Папа как раз возвращается домой, когда мимо него проносятся два огненных куста. Мадикен рассказывает ему о своих вошках, о том, как их вывели, и о других весёлых происшествиях сегодняшнего дня.
Дядюшка Нильссон в это время проверяет свой капкан, и папа, проходя мимо, вручает ему газету для тётушки Нильссон. Мадикен то и дело виснет у папы на руке. До чего же весело, когда он приходит домой!
— Какая мама молодец, что купила столько сабадиллового уксуса! — радуется Мадикен, и папа соглашается с ней.
— Да, наша мама очень добрая!
Услышав это, дядюшка Нильссон кивает, соглашаясь с ними.
— Конечно! Прекрасная Госпожа из Юнибаккена очень добрая! Чего нельзя сказать о моём домашнем Злодиолусе.
Мама сидит на веранде и что-то вяжет крючком, поджидая папу. Она тоже рада его возвращению.
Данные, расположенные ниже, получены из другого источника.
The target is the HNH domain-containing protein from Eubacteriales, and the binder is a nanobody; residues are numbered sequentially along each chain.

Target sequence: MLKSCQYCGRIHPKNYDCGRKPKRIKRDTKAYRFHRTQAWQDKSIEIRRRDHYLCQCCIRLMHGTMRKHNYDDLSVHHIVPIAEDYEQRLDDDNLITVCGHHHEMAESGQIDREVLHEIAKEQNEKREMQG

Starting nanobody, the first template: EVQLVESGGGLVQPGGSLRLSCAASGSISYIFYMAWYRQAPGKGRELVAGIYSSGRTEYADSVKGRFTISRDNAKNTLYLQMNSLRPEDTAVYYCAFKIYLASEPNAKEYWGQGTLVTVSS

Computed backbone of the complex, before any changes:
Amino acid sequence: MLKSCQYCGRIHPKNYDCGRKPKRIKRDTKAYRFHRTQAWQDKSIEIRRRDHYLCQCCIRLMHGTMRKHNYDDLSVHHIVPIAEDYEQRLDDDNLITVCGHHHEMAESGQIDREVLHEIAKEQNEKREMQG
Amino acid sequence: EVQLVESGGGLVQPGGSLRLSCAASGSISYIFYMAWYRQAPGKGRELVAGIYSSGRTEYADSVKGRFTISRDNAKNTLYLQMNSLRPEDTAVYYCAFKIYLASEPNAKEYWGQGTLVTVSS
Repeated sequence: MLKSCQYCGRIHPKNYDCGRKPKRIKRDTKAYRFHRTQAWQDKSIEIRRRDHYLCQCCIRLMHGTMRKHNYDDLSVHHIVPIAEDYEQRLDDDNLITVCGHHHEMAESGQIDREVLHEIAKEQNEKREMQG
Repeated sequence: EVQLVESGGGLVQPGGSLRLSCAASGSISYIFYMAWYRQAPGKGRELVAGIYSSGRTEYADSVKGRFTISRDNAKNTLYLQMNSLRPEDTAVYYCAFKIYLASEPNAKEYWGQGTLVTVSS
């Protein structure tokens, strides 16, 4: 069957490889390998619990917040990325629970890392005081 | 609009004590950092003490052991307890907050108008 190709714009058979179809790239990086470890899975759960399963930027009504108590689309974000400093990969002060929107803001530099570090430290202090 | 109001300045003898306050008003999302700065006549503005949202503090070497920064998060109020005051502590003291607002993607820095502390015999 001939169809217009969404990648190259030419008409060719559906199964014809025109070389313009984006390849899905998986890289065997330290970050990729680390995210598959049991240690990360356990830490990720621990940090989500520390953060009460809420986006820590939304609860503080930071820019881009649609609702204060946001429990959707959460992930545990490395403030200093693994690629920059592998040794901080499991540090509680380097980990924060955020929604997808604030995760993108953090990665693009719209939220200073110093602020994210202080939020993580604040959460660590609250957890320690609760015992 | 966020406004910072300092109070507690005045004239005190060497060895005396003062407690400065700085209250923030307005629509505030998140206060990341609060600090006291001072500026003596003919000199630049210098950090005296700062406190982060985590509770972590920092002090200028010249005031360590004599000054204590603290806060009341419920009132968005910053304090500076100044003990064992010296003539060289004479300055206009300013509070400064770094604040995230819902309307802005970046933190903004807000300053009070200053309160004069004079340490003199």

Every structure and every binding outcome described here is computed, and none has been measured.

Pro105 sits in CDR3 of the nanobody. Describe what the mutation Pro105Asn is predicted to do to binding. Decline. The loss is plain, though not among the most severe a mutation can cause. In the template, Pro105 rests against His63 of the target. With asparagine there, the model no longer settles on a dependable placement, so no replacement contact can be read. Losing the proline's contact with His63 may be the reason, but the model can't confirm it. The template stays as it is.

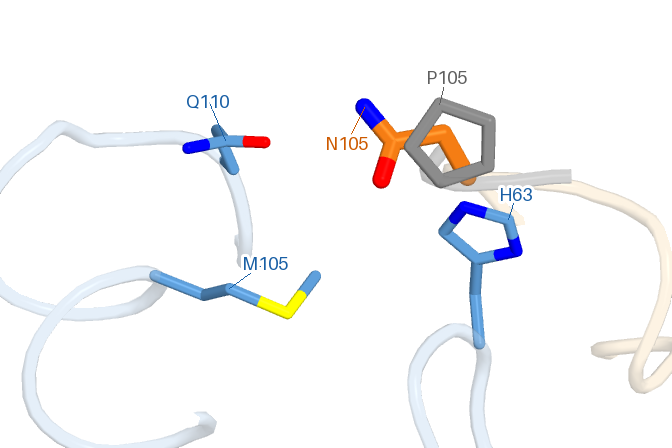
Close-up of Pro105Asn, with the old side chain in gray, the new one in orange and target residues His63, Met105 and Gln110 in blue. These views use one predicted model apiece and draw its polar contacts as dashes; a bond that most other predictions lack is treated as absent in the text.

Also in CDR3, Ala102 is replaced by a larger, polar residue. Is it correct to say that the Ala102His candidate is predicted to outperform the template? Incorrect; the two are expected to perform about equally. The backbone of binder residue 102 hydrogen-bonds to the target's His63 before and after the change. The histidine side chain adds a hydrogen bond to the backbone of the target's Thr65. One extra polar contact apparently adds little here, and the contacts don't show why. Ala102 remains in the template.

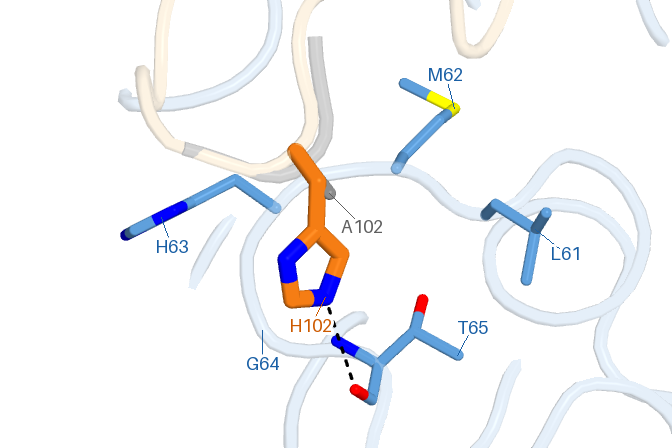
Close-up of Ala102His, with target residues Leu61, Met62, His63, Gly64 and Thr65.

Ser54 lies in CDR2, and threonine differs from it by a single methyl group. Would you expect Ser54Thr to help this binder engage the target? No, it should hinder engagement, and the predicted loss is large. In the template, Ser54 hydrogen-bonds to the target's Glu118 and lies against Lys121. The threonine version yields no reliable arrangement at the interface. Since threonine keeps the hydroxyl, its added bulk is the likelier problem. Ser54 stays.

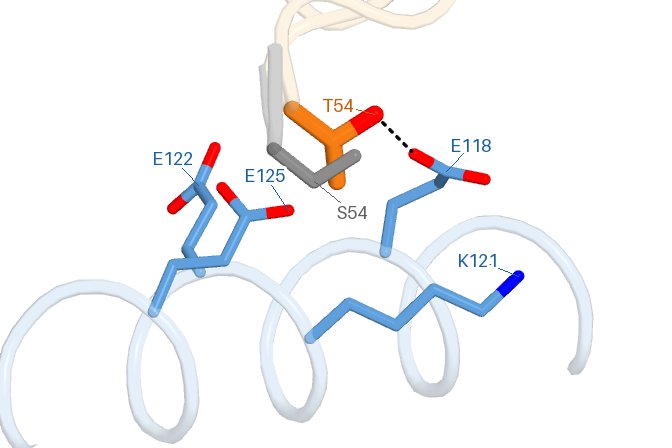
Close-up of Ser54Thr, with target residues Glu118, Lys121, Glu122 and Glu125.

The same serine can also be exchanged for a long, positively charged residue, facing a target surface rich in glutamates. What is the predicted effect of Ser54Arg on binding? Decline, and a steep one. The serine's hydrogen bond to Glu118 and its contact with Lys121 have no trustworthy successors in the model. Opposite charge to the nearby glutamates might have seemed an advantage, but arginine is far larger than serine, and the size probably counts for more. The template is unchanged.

— Сегодня мы с тобой будем ужинать одни, — сообщает она — Мадикен и Лизабет уже поели.
Папа целует её в щёку.
— Прекрасная Госпожа из Юнибаккена, — произносит он — Я слышал, ты вывела вшей у двух бедных малюток. Об этом можно напечатать завтра в газете.
Мамины глаза темнеют. Она поднимается с плетёного стула.
— Стыдись, — говорит она, и папа тут же раскаивается в своих словах.
— Прости, Кайса, я действительно сказал глупость.
Но извинение не помогает. Мама молча поднимается в спальню. Она сейчас жалеет себя. Мадикен это знает, хотя и не понимает толком, почему. Как всё печально обернулось. Мадикен почти сердится на папу.
— Зачем ты так сказал? Что ты имел в виду?
— А-а! И сам не знаю — отвечает папа — Наверное, я имел в виду, что не велика заслуга — вывести у кого-то вшей, когда кругом столько несправедливости, с которой надо бороться. Но мама, разумеется, в этом не виновата.